### Items listed in a dataset

+ + +

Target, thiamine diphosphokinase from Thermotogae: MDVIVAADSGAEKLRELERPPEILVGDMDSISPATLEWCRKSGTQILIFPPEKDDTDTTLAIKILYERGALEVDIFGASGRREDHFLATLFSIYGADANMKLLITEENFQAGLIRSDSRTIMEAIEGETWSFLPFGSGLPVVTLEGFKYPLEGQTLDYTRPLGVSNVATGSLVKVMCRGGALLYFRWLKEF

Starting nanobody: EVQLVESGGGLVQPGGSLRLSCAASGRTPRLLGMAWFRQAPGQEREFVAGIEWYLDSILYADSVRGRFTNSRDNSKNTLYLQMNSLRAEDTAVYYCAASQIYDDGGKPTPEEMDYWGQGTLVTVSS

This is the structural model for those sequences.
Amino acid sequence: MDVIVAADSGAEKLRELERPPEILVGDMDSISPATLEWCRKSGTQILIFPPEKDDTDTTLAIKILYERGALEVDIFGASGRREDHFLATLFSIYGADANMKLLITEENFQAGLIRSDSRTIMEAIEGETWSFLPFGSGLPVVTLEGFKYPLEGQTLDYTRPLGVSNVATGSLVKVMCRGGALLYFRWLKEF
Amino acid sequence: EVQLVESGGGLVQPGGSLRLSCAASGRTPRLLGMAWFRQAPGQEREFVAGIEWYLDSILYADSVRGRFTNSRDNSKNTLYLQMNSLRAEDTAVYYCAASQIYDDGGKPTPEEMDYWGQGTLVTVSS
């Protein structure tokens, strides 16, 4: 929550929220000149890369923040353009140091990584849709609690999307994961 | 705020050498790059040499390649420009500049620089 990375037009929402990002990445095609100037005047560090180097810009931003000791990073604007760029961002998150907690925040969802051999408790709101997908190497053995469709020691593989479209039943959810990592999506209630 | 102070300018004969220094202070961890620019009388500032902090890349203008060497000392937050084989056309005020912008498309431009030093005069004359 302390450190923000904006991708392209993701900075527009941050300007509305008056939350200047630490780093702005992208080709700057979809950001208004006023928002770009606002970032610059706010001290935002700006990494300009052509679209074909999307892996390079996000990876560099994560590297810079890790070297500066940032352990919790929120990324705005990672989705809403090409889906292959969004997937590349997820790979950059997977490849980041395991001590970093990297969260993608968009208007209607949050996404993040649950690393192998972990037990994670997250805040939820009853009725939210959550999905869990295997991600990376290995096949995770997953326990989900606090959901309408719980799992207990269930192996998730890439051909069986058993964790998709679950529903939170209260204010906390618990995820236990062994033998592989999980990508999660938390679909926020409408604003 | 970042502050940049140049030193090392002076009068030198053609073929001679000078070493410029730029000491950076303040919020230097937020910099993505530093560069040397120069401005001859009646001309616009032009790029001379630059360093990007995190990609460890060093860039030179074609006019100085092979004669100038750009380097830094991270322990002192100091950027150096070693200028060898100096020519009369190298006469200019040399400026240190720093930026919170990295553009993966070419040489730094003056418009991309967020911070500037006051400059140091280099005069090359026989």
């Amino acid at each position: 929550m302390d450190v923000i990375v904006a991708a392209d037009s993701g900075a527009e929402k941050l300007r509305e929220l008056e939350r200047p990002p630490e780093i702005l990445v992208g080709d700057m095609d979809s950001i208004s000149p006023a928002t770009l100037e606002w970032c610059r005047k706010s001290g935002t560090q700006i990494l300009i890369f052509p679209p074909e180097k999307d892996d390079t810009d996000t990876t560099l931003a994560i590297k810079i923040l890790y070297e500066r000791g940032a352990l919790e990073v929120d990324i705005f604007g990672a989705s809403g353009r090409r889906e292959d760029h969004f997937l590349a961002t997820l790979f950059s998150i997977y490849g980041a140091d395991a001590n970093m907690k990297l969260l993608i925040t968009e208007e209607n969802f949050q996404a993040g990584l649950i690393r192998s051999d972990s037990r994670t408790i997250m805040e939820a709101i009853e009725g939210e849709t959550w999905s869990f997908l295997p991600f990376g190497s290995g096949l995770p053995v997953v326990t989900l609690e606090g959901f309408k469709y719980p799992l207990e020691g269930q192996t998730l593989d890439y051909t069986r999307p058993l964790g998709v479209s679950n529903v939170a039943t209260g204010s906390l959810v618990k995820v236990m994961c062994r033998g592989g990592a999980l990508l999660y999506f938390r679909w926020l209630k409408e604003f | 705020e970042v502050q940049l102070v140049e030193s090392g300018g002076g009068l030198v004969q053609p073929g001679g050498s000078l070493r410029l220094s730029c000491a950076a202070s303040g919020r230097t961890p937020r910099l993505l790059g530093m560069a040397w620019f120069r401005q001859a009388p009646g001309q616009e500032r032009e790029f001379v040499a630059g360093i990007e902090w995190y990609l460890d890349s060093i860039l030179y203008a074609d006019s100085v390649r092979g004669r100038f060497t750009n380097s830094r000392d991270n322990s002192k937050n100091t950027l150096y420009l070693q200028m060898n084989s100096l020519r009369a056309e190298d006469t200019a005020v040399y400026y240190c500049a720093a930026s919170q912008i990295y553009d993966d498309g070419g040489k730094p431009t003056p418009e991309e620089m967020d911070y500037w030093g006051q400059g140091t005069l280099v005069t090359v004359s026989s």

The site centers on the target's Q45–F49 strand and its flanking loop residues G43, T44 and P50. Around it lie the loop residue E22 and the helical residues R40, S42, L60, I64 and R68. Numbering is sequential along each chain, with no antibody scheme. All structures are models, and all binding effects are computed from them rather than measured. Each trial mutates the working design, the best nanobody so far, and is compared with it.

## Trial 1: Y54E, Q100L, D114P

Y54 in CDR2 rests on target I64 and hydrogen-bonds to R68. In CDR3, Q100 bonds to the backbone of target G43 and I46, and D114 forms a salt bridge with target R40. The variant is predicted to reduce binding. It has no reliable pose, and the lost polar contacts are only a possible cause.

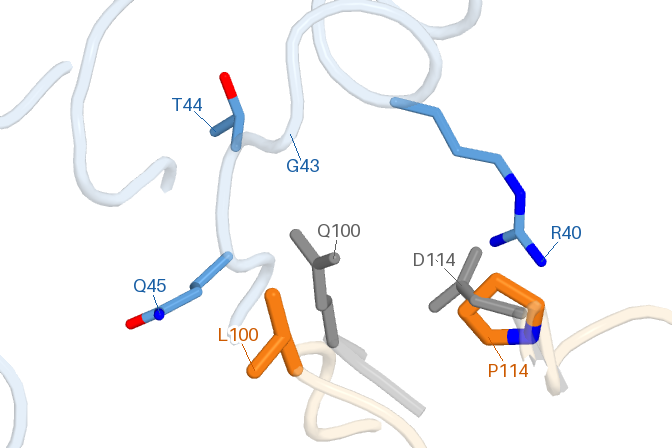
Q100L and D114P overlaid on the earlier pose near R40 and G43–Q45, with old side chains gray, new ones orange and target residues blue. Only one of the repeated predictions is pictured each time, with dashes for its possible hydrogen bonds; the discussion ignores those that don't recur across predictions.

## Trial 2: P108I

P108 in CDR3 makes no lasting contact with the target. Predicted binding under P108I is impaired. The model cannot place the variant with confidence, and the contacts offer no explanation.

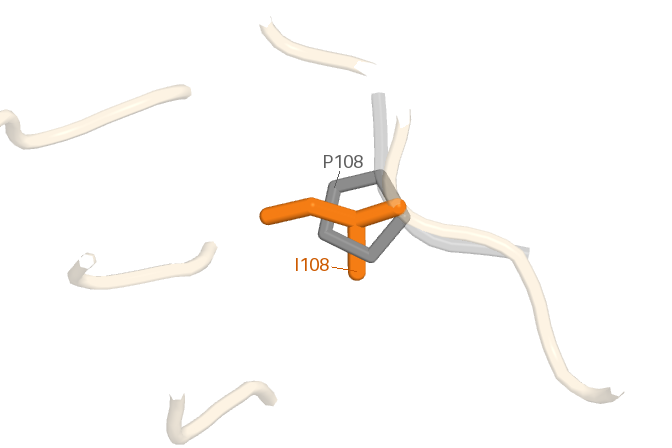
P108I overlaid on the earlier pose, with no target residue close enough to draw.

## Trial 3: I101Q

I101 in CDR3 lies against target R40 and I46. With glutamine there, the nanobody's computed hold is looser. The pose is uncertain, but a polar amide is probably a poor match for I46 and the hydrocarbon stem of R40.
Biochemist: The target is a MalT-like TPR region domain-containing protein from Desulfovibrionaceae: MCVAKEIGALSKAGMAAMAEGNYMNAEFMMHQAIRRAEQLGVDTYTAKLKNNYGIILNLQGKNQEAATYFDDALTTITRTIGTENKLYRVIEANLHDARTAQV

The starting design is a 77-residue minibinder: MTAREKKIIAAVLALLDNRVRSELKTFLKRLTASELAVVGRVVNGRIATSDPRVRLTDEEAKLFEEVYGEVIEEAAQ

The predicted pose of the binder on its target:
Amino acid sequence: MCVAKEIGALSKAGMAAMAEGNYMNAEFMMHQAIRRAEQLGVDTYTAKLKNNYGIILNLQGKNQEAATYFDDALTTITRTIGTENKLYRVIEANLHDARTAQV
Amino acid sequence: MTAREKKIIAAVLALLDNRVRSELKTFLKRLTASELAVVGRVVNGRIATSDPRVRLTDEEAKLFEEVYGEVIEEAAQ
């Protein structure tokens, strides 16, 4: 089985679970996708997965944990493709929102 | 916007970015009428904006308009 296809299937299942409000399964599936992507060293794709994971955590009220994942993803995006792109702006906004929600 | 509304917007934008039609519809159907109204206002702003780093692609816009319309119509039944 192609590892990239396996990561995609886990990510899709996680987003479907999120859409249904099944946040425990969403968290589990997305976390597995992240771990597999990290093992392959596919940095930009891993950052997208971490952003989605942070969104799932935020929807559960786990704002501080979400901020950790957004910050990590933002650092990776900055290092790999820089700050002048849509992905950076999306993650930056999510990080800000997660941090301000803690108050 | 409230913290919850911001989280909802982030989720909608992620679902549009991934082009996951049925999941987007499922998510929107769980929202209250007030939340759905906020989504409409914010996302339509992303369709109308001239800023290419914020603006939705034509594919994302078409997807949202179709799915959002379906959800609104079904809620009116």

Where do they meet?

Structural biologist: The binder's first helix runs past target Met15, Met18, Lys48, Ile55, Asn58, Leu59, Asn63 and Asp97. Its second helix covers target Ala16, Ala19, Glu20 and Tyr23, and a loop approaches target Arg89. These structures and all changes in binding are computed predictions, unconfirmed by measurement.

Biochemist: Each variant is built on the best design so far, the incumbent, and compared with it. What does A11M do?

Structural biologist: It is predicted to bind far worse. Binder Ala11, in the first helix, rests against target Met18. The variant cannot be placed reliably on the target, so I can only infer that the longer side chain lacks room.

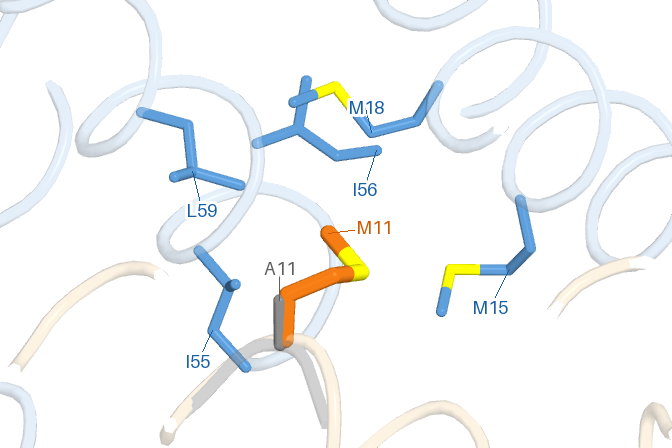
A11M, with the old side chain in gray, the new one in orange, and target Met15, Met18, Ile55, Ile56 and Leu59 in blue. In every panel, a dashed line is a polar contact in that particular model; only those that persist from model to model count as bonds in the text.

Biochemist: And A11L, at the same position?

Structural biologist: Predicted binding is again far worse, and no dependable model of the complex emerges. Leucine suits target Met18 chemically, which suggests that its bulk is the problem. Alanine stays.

+ + +

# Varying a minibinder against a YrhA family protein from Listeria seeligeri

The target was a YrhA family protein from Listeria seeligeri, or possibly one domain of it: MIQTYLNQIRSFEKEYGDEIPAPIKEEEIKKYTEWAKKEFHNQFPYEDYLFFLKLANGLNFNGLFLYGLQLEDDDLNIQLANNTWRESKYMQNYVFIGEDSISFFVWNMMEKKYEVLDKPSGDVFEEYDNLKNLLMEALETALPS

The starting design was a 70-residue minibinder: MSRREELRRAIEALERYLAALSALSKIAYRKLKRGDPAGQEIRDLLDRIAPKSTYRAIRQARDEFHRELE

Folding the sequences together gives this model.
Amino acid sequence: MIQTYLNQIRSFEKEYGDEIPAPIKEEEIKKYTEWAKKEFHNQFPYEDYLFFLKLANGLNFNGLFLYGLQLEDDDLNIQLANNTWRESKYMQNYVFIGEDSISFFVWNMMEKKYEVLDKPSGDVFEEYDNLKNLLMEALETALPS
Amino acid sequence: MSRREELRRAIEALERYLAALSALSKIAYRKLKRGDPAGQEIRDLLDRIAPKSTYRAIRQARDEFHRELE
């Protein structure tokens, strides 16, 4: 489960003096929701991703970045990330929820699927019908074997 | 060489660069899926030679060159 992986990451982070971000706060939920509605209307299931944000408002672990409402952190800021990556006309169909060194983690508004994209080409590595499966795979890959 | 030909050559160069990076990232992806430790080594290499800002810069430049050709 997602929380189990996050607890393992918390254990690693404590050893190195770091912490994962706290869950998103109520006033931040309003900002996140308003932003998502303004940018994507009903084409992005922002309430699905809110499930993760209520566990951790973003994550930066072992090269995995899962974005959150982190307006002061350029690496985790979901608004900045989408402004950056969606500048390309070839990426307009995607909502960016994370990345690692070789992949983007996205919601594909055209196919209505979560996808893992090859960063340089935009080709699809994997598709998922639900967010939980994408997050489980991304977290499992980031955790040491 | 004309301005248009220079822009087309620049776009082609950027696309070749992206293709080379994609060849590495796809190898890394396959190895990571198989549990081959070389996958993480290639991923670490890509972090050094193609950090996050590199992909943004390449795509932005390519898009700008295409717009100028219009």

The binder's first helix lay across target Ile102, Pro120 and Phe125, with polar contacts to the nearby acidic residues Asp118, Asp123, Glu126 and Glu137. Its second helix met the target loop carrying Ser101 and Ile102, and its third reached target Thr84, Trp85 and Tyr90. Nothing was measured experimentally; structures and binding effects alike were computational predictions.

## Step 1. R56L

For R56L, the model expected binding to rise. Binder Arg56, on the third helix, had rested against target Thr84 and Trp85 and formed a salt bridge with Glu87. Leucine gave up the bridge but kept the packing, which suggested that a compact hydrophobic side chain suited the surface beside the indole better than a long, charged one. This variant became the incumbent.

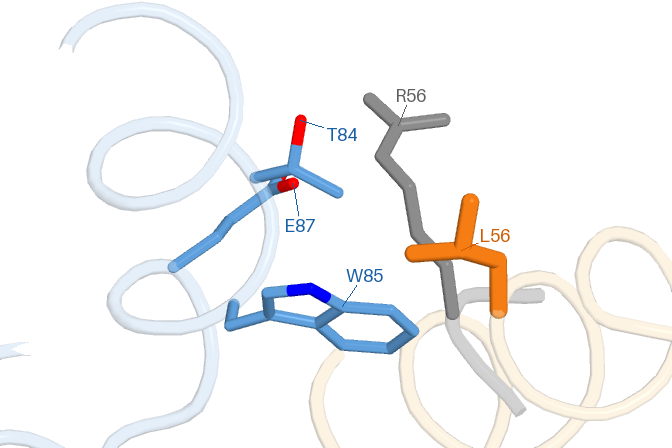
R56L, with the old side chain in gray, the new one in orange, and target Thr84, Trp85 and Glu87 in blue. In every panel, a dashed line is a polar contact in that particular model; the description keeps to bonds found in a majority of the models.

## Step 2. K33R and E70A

+ + +

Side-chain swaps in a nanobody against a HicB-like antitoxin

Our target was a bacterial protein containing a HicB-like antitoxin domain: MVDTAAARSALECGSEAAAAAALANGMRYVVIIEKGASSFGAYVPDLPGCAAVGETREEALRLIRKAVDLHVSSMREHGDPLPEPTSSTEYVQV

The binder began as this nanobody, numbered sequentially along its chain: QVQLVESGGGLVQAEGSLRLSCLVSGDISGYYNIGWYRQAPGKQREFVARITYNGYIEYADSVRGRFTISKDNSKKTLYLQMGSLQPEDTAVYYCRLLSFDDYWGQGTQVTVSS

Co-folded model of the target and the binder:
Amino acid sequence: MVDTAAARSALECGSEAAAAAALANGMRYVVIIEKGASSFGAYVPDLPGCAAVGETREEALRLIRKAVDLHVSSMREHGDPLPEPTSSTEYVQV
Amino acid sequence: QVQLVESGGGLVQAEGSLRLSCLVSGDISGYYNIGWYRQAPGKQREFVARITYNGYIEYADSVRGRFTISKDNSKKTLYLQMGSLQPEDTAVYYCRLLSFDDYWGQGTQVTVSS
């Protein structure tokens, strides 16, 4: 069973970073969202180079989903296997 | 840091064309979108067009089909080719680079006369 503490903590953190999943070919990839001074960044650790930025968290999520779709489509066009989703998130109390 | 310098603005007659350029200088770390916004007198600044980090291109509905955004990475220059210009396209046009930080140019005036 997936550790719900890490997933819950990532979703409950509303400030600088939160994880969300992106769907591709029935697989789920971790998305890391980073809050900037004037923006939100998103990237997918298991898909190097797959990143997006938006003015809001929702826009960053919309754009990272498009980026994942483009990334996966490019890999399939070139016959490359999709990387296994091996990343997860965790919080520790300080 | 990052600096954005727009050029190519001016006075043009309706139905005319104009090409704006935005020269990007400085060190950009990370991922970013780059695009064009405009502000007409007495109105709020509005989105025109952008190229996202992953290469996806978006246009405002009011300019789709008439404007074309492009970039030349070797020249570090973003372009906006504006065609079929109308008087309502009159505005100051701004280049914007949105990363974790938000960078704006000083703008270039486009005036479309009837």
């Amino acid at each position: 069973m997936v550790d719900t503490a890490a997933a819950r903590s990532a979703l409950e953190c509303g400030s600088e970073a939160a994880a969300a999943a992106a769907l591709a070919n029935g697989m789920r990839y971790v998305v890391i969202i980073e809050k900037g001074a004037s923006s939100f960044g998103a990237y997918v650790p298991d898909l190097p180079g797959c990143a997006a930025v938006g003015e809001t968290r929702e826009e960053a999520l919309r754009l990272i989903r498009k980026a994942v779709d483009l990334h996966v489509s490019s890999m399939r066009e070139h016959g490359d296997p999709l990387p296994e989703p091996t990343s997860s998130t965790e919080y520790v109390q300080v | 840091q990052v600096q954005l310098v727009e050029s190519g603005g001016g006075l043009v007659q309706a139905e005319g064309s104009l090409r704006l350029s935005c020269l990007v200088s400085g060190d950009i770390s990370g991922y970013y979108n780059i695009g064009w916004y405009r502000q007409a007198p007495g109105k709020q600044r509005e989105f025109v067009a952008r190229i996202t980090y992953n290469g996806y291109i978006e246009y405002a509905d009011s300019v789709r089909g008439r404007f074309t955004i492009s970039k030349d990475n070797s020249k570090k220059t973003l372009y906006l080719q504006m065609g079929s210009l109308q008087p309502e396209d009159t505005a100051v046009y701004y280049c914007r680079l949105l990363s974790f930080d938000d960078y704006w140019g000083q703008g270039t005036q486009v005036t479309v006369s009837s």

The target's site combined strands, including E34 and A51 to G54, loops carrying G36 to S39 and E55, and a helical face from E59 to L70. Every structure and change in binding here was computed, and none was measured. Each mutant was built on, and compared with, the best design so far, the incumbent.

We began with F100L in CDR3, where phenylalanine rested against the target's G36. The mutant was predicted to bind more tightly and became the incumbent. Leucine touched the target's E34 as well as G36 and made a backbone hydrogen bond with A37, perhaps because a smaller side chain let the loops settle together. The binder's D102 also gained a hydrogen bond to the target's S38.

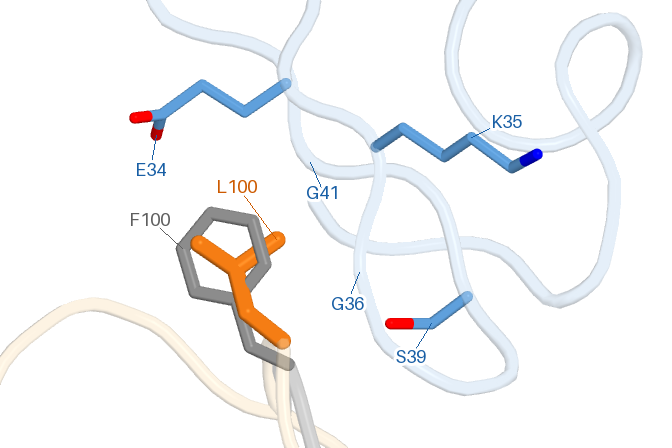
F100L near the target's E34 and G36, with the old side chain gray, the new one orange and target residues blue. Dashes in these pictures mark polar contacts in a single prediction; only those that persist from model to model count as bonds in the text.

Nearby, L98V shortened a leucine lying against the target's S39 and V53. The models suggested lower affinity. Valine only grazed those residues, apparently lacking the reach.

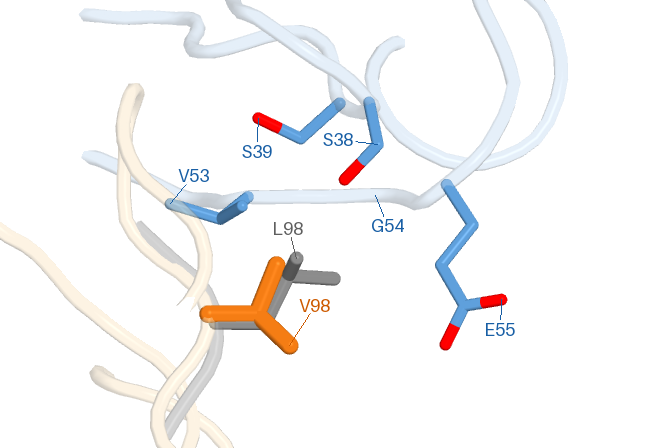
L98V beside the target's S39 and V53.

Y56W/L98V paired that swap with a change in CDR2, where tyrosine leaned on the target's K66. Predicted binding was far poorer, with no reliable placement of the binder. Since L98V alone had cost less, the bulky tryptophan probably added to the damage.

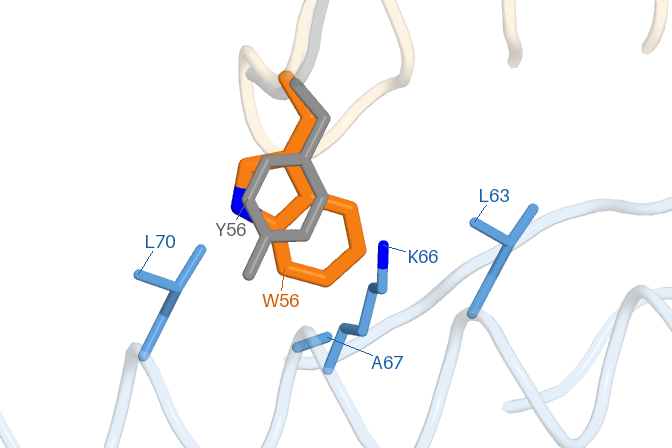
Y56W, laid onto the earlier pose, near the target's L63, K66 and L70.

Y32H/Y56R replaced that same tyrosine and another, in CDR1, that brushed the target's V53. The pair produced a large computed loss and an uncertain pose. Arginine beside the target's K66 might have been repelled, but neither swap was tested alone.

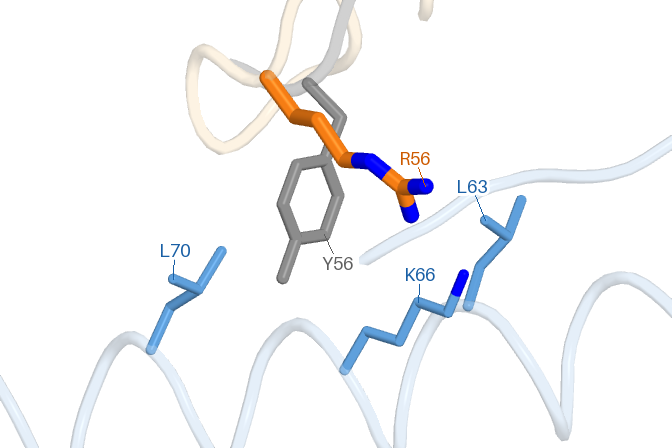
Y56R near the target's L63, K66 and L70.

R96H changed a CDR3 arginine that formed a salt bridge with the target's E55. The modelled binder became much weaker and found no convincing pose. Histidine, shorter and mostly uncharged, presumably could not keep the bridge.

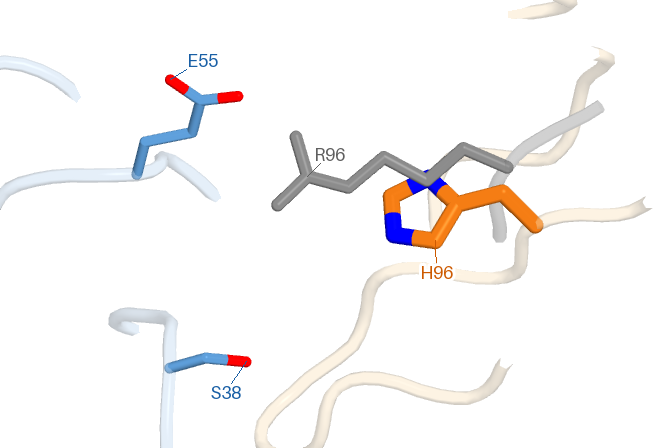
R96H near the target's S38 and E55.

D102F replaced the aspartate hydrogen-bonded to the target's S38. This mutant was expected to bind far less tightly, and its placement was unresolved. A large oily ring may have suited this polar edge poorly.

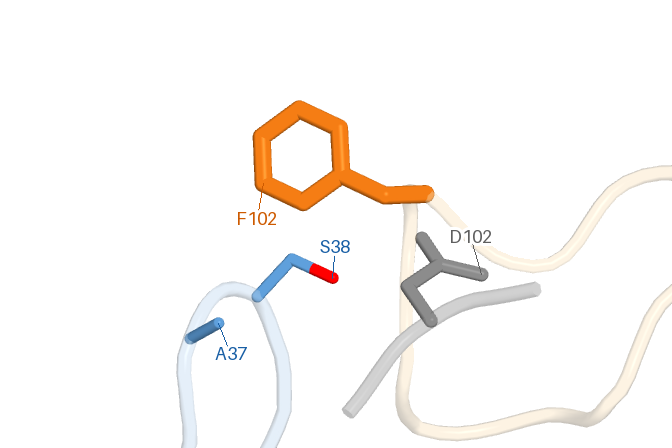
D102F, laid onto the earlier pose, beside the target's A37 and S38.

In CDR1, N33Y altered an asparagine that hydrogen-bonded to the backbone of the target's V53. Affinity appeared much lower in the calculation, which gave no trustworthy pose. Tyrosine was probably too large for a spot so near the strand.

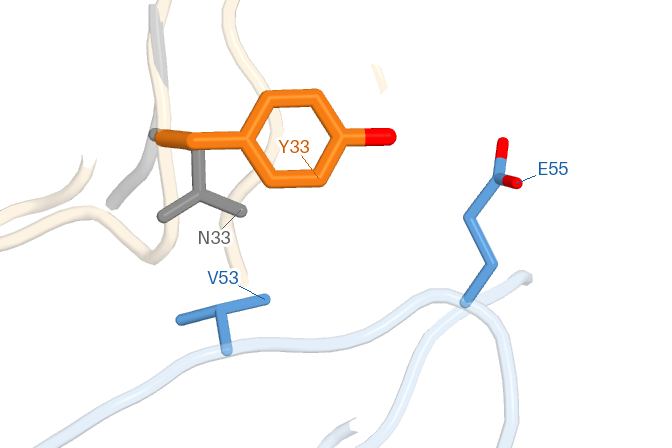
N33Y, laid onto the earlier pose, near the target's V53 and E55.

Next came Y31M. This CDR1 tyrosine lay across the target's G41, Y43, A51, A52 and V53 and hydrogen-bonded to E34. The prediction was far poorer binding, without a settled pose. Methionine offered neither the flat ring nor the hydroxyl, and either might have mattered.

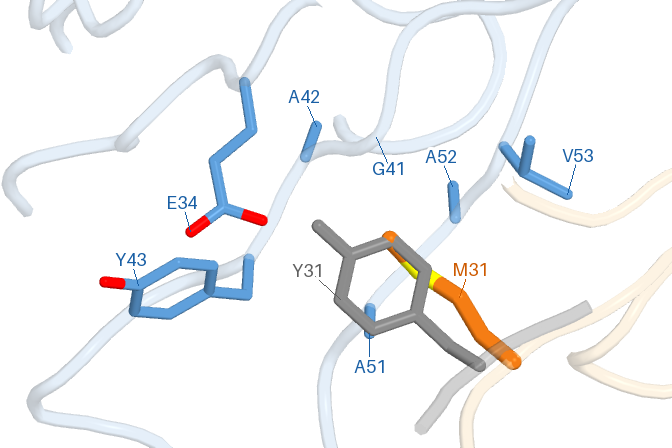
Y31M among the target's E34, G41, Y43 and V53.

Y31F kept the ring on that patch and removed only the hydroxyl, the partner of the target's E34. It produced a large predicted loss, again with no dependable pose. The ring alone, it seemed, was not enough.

+ + +

### REQUIREMENT
Pull every line that holds the string "MSRREELRRAIEALERYLAALSALSKIAYRKLKRGDPAGQEIRDLLDRIAPKSTYRAIRQARDEFHRELE" out of the records.

### SOLVED PROBLEM
The starting design was a 70-residue minibinder: MSRREELRRAIEALERYLAALSALSKIAYRKLKRGDPAGQEIRDLLDRIAPKSTYRAIRQARDEFHRELE
Amino acid sequence: MSRREELRRAIEALERYLAALSALSKIAYRKLKRGDPAGQEIRDLLDRIAPKSTYRAIRQARDEFHRELE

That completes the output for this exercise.